# What the task requires:
Copy out exactly, from the entries that follow, the line holding "The p.Leu101Tyr variant", the line holding "The p.Glu108Ile change", and all lines between them, but no pictures.

# Given data:
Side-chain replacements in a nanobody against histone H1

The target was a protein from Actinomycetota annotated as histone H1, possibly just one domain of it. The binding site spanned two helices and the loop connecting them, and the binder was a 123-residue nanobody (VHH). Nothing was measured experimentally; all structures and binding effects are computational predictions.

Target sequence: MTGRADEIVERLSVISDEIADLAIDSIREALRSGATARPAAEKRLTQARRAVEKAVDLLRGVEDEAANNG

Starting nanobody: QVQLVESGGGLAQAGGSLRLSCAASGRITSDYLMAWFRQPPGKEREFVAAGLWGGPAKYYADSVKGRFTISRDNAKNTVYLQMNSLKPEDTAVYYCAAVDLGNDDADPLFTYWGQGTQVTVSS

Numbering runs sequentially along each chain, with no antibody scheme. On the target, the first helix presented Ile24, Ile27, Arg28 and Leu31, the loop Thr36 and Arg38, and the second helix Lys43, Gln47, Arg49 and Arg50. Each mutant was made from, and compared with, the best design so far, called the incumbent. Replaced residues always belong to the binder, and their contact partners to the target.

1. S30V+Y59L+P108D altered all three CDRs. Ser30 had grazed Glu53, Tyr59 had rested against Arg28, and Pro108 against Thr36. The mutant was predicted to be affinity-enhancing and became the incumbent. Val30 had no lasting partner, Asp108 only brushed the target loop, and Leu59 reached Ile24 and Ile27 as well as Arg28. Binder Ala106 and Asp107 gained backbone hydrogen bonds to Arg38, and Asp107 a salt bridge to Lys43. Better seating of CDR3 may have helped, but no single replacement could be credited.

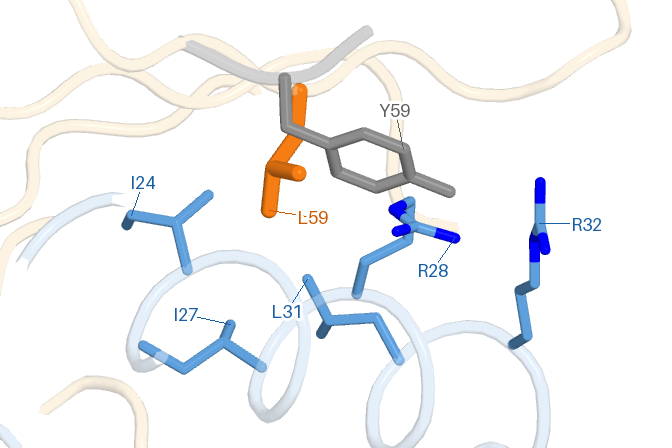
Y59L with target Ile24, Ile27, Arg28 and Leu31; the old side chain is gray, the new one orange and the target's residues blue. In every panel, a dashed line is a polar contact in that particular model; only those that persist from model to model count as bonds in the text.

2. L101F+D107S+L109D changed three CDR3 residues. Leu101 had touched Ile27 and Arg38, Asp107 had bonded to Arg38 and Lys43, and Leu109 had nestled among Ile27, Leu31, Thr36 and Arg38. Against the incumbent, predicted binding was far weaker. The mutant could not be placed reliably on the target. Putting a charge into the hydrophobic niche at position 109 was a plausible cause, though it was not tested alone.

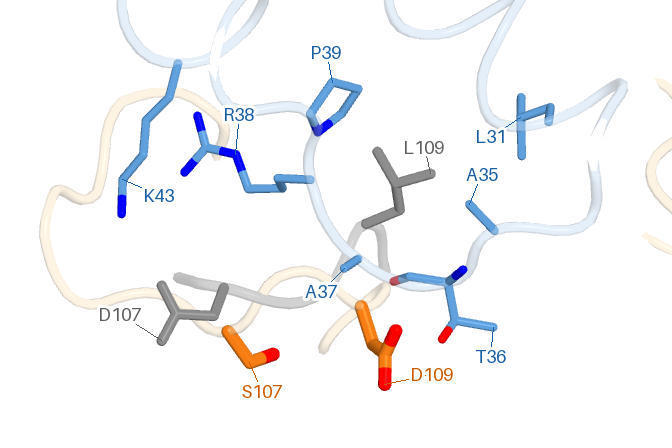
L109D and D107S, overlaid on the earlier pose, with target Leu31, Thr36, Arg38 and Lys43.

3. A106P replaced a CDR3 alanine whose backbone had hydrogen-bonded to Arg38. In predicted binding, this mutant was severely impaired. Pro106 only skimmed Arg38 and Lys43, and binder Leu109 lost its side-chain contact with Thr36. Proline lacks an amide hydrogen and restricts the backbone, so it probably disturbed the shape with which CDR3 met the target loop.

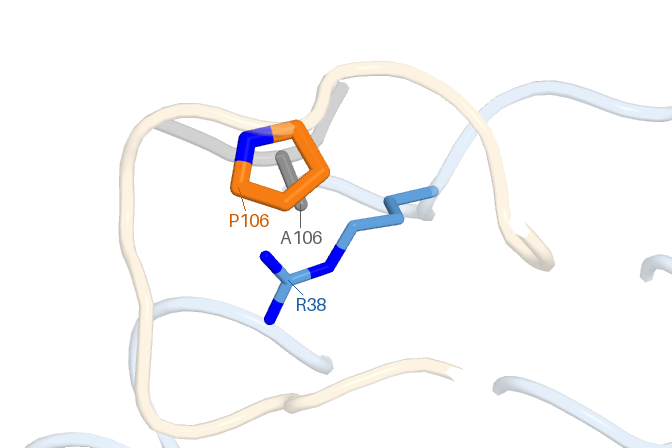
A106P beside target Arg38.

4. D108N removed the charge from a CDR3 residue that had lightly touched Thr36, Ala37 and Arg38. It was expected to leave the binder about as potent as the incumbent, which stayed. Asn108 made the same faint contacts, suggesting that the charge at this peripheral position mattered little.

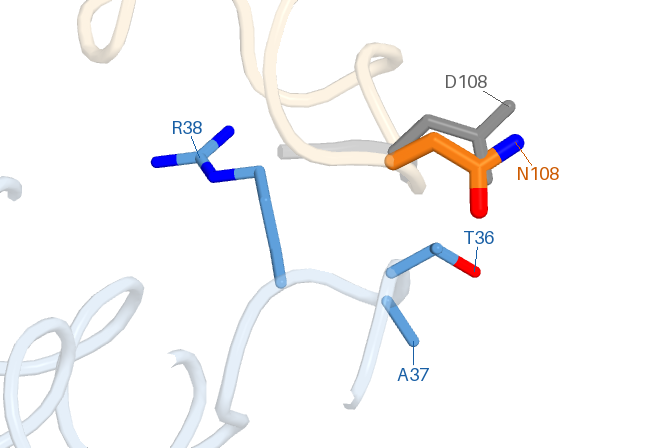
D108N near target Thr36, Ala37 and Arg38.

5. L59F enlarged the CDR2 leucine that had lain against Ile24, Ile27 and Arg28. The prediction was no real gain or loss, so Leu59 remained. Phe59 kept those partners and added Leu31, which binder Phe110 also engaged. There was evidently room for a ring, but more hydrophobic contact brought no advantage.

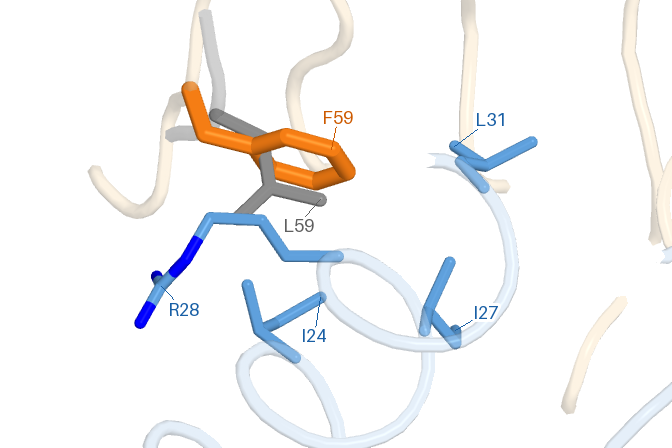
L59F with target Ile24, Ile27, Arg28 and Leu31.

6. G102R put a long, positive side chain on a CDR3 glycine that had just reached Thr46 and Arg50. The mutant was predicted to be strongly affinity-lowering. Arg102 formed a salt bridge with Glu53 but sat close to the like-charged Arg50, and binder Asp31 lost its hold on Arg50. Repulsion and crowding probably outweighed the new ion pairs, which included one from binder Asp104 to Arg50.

--

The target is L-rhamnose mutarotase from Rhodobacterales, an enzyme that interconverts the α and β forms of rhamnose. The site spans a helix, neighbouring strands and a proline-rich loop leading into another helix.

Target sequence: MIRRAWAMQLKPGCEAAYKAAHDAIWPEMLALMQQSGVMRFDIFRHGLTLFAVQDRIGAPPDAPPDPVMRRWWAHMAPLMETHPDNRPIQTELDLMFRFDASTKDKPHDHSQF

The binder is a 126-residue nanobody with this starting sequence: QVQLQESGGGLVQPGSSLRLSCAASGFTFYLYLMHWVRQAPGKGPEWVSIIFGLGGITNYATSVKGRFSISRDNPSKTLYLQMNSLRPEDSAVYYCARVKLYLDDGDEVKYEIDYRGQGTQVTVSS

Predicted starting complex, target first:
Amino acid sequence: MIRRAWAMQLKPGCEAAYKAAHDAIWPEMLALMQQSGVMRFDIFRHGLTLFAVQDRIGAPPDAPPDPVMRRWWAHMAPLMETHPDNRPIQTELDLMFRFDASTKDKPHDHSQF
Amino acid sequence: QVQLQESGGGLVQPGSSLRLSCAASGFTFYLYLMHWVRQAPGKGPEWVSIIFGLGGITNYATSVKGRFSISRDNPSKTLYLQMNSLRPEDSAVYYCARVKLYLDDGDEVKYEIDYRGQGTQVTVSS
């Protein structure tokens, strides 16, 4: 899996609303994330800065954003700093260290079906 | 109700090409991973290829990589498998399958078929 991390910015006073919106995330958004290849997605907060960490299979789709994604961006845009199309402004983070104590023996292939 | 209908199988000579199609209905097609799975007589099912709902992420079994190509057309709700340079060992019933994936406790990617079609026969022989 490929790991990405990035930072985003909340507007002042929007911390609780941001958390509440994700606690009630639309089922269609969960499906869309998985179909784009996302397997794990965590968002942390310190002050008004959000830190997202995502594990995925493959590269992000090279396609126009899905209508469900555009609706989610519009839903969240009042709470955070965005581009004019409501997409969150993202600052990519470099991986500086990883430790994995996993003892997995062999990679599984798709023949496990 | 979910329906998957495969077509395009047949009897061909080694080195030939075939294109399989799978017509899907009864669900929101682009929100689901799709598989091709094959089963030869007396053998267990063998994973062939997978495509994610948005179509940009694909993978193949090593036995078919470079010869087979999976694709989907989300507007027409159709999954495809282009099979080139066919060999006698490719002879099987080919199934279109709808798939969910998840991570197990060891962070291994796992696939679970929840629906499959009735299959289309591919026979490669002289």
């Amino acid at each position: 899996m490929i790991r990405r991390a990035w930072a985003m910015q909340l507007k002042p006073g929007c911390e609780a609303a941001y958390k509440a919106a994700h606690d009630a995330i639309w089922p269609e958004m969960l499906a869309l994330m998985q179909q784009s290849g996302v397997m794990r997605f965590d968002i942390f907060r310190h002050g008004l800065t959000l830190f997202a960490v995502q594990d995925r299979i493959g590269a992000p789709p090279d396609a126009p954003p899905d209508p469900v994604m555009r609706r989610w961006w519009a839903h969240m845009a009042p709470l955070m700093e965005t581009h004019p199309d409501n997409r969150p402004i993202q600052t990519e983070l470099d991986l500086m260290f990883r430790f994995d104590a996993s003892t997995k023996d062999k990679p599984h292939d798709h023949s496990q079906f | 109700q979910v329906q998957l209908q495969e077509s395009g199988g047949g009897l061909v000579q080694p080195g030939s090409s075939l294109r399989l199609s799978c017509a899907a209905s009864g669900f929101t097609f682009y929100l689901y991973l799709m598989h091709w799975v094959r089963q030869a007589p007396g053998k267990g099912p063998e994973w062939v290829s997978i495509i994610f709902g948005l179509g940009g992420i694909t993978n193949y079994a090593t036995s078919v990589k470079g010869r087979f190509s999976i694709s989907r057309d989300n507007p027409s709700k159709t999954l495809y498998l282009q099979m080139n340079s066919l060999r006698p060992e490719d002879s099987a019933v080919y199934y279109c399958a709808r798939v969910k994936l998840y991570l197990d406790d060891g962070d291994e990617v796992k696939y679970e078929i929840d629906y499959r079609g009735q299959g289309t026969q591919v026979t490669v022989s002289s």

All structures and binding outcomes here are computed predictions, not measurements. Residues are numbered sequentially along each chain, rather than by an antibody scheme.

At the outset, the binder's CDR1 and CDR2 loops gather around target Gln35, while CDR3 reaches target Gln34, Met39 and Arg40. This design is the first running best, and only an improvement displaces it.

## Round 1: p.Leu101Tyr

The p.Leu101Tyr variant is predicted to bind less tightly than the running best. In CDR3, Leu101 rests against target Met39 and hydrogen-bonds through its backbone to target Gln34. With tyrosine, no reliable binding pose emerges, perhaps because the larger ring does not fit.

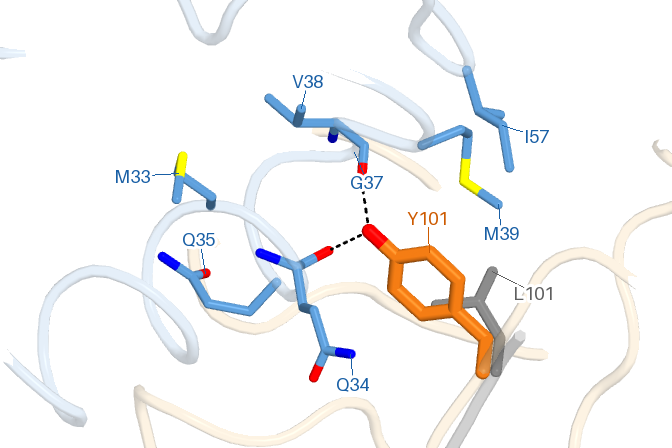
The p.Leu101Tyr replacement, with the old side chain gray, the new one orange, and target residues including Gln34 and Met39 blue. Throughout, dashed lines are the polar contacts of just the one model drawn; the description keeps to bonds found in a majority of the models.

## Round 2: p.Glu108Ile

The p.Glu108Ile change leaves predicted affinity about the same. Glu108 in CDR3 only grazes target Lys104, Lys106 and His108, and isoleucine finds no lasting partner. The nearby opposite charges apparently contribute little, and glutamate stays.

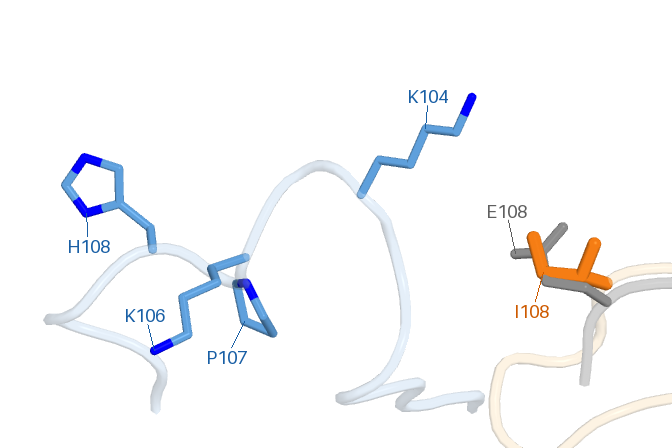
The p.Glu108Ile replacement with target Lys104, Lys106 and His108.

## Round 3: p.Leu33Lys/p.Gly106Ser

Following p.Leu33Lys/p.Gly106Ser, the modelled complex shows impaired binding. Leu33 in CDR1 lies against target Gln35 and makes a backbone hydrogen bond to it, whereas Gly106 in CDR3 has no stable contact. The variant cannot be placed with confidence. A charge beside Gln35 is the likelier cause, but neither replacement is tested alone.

# Answer section:
The p.Leu101Tyr variant is predicted to bind less tightly than the running best. In CDR3, Leu101 rests against target Met39 and hydrogen-bonds through its backbone to target Gln34. With tyrosine, no reliable binding pose emerges, perhaps because the larger ring does not fit.

The p.Leu101Tyr replacement, with the old side chain gray, the new one orange, and target residues including Gln34 and Met39 blue. Throughout, dashed lines are the polar contacts of just the one model drawn; the description keeps to bonds found in a majority of the models.

## Round 2: p.Glu108Ile

The p.Glu108Ile change leaves predicted affinity about the same. Glu108 in CDR3 only grazes target Lys104, Lys106 and His108, and isoleucine finds no lasting partner. The nearby opposite charges apparently contribute little, and glutamate stays.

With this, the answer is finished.